Our reading today ends with, “30 Now Jesus did many other signs in the presence of his disciples, which are not written in this book. 31 But these are written so that you may come to believe[b] that Jesus is the Messiah,[c] the Son of God, and that through believing you may have life in his name.”

Which basically puts us next after Thomas.  We’ve now been told the Good News.  We are primed for our very own God-encounter.  Are we ready?  Maybe you have locked yourself in a room.  Don’t worry, we just heard that Jesus can get in there.  Do you feel like you need to wiggle your own fingers in Jesus hands and side to get it?  Not too much to ask.  We are met where we are and given what we need.

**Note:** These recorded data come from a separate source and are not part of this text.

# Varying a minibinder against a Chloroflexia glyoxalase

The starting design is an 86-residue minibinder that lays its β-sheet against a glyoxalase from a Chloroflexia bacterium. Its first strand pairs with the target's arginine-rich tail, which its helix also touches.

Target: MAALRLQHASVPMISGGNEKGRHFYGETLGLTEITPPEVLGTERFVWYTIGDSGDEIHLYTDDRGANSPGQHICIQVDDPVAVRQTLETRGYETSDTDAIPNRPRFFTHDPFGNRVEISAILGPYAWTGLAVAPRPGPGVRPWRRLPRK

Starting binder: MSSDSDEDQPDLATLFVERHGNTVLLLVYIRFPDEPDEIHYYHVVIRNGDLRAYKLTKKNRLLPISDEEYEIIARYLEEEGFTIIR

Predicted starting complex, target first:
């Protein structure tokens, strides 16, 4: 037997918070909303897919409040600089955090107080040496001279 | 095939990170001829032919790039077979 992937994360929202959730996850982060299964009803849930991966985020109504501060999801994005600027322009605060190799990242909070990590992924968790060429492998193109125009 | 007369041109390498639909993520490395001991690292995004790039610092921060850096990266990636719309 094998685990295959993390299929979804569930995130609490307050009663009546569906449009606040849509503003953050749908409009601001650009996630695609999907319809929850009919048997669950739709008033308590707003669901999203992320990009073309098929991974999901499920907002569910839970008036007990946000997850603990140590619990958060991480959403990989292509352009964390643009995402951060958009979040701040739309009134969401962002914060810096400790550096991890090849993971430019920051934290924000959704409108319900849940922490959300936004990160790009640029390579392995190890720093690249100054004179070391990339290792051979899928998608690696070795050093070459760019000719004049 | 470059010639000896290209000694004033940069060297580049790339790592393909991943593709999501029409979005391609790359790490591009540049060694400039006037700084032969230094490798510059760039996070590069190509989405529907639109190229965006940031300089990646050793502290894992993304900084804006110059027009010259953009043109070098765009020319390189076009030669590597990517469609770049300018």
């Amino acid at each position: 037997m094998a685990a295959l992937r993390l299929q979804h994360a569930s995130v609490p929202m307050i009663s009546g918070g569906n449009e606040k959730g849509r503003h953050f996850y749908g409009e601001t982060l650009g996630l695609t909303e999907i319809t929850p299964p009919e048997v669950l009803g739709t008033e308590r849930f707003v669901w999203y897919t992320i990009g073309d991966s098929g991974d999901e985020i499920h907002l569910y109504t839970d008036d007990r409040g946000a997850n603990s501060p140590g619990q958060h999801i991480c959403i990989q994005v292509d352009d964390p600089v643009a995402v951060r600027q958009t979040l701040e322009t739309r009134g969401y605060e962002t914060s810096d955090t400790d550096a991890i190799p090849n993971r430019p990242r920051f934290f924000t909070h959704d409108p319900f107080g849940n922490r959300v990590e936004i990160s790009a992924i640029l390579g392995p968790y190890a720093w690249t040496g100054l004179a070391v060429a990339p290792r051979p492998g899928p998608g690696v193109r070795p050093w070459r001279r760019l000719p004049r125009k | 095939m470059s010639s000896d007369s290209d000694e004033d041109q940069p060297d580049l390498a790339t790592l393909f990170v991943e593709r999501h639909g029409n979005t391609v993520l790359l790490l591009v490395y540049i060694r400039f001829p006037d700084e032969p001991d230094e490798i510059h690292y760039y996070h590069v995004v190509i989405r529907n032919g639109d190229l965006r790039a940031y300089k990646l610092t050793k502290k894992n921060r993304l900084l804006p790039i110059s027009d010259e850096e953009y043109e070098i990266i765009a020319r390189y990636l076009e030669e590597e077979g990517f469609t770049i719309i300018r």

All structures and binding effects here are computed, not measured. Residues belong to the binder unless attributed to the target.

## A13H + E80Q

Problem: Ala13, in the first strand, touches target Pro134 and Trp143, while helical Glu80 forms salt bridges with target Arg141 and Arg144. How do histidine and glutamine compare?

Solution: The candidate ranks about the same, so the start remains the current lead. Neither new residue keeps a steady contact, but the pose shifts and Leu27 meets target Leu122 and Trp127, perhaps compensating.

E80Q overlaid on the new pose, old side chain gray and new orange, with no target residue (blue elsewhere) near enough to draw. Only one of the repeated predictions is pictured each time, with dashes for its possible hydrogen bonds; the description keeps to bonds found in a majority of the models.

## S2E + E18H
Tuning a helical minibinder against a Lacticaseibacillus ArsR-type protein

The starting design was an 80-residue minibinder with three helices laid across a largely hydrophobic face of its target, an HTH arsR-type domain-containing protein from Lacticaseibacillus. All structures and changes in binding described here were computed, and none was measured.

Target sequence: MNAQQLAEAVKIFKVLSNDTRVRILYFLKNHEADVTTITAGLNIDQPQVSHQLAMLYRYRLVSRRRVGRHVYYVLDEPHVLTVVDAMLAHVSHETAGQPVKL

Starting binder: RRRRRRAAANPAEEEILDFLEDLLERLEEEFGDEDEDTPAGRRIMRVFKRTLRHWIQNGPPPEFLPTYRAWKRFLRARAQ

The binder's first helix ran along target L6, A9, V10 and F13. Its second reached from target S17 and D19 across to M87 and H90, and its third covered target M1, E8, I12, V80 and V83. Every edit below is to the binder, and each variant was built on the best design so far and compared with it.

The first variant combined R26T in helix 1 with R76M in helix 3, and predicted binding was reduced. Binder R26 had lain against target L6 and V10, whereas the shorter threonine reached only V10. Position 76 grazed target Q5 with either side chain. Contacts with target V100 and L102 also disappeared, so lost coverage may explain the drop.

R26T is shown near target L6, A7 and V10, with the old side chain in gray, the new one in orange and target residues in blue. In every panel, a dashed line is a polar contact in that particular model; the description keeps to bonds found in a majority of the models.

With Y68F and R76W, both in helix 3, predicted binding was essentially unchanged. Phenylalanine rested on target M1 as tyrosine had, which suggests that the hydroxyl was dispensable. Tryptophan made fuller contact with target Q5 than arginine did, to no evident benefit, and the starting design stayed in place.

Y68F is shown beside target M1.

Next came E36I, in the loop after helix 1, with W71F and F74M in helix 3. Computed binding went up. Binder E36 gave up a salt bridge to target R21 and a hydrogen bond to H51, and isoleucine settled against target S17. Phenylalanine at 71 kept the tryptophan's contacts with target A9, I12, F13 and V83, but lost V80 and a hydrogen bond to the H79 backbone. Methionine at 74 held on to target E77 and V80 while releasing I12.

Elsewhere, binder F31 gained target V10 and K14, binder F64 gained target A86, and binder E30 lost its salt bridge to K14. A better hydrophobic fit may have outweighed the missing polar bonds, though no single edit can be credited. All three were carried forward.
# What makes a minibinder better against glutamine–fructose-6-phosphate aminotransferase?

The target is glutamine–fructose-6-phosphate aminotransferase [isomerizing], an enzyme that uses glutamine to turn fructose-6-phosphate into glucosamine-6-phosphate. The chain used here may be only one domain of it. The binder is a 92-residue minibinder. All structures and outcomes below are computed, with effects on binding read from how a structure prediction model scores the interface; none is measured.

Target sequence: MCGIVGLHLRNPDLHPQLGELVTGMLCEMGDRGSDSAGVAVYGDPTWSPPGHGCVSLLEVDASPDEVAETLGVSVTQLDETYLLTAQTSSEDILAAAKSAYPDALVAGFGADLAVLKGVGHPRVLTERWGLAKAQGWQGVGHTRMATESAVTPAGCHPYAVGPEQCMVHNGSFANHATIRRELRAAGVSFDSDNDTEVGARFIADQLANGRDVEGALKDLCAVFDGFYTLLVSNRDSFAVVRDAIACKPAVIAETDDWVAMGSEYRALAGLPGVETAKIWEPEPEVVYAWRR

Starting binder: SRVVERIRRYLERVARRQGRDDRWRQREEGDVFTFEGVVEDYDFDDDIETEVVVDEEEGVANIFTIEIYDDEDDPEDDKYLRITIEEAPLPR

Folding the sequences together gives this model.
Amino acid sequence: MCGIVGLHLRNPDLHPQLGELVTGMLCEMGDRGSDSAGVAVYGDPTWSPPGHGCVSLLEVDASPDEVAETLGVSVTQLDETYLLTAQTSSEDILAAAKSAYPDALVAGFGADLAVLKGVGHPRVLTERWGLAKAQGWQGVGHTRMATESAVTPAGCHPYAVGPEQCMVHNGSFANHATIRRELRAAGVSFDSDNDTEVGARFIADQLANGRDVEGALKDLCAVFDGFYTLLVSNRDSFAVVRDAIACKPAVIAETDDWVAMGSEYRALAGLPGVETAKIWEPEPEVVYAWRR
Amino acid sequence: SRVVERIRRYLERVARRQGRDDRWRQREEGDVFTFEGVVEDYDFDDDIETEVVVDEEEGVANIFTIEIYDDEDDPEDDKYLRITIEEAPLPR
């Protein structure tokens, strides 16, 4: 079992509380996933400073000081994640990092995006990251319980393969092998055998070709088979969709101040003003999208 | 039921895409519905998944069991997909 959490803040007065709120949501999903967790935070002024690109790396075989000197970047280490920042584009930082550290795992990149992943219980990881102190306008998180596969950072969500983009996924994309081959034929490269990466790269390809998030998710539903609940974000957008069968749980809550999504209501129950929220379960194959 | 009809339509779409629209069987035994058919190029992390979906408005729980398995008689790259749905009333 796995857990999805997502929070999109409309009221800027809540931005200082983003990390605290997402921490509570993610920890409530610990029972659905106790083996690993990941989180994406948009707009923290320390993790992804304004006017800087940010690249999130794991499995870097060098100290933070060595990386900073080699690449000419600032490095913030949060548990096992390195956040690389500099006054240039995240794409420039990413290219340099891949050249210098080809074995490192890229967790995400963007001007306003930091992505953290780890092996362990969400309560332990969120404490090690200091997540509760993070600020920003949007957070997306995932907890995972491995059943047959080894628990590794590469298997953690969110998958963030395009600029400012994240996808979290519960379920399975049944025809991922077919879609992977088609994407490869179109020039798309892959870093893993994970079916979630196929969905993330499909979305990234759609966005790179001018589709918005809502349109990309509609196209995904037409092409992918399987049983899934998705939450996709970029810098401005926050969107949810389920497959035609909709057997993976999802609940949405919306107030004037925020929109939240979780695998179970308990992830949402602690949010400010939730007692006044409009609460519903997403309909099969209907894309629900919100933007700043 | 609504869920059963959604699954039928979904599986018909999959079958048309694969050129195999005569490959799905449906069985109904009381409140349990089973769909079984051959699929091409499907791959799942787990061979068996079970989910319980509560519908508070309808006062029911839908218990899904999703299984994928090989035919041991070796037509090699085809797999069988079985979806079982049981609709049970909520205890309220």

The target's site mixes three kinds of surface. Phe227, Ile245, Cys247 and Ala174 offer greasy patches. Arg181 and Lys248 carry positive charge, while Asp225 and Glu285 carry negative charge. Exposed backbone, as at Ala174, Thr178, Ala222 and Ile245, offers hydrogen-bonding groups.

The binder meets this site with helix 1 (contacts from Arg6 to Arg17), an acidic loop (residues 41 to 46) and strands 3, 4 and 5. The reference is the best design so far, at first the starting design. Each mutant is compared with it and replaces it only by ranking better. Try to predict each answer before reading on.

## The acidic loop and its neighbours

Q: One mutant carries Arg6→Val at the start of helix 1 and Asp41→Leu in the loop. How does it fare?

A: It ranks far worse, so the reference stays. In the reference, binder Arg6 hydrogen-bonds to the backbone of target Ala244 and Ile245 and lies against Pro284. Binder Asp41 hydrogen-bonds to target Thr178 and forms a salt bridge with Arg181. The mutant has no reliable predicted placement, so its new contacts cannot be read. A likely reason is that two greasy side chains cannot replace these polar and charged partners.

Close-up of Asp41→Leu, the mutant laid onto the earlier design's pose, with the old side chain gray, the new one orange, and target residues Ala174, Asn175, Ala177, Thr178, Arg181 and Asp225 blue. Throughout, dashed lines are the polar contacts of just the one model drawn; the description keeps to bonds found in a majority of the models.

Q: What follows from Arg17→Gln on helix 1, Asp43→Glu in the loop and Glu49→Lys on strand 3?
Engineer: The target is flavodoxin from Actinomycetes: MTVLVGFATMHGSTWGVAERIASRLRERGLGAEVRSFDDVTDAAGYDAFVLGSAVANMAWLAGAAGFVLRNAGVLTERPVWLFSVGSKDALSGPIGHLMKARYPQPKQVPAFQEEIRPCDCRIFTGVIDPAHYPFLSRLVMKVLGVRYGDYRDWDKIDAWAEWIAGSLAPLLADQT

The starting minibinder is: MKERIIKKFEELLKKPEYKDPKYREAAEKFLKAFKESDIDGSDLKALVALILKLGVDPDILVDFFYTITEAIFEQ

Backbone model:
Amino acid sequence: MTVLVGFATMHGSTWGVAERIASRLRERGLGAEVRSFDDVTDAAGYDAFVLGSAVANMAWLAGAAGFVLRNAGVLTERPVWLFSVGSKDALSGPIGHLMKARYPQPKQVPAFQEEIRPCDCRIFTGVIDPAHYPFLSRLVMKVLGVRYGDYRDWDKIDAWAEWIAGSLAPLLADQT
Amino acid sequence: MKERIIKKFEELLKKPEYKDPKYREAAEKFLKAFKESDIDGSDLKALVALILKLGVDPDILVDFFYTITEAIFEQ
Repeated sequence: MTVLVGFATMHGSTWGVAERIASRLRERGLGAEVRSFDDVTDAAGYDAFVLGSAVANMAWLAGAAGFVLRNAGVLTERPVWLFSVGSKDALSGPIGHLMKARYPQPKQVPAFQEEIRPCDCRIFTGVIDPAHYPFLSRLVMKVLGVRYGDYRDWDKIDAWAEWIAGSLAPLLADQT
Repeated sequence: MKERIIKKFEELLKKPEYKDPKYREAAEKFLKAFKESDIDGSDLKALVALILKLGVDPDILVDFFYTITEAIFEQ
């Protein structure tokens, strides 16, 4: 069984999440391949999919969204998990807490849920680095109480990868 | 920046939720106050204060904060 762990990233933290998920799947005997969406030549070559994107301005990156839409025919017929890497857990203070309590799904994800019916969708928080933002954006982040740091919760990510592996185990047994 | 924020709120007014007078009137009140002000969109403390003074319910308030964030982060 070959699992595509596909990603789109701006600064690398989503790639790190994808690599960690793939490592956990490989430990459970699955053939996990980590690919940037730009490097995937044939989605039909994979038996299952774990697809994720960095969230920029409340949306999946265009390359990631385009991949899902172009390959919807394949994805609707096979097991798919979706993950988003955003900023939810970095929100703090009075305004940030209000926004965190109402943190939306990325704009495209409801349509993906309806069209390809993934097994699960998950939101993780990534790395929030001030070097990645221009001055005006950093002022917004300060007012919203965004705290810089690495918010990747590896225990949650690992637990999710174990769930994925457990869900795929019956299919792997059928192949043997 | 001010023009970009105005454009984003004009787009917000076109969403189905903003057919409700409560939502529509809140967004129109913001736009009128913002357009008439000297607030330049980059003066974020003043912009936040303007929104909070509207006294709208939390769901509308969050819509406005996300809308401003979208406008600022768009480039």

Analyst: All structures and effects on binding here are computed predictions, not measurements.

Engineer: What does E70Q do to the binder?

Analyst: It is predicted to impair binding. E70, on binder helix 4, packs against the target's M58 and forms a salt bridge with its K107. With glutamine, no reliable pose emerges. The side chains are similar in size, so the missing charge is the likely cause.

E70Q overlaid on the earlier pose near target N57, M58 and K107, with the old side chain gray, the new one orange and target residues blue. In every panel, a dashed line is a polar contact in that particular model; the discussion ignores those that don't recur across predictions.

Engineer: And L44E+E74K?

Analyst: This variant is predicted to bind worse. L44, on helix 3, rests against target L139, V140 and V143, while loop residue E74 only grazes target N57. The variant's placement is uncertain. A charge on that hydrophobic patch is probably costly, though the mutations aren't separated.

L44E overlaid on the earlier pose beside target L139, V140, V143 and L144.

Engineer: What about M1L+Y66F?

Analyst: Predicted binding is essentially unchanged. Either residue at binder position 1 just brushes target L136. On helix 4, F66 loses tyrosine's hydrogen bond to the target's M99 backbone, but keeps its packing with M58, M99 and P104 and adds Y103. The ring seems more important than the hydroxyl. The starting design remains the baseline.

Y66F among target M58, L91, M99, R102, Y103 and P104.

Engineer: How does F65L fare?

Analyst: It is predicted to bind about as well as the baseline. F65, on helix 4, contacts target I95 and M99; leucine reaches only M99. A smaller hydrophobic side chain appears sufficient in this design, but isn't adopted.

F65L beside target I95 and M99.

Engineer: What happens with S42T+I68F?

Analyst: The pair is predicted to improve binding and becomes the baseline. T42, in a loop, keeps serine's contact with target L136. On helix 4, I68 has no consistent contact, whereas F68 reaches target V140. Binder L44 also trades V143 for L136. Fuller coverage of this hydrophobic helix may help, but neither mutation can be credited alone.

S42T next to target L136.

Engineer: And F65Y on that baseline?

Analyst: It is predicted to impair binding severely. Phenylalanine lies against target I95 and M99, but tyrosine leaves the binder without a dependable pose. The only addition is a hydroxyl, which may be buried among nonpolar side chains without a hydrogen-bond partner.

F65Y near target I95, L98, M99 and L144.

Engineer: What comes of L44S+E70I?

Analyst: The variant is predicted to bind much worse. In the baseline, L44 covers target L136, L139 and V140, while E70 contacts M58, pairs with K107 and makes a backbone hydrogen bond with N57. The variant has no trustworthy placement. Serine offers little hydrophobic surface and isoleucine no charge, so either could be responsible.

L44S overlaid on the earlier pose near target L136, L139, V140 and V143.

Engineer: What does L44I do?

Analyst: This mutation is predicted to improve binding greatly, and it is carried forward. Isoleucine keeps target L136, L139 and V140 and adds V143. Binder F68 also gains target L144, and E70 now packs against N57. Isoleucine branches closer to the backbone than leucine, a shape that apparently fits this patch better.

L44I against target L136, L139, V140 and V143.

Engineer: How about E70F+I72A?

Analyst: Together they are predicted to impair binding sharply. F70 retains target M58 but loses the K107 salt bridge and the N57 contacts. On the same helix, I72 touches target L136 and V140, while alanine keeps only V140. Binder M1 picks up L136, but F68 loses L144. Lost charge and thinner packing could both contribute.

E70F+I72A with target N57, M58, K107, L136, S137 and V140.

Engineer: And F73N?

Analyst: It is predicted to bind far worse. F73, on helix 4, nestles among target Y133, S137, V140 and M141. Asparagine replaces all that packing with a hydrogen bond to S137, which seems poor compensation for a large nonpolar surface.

This Gospel tells us that we follow a God that loved us so much, he chose to slip on some skin and hang out with us for a while, only to experience the most intense kind of suffering imaginable.  This is a God that is not afraid of pain.  This is a God that enters into pain.  This is a God that sees our own pain, our fear, shows up, and looks us in the eye and says, Peace.  And our storm is calmed.  Jesus showed up Friday morning in Ella’s anxiety, as she remembered the Hebrew word for God as Yahweh, which sounds like in intake and exhale of breath.  She spoke Gods name, breathing in and breathing out, in the same way Thomas gasped, ‘my Lord, my God’ when Jesus met him in his fear. Because he does.  He meets us every time in our doubt, in our fear, in our unbelief.  And as soon as our storm is calmed, he says good, now go do that for someone else.  May it be so for each one of us.  Amen.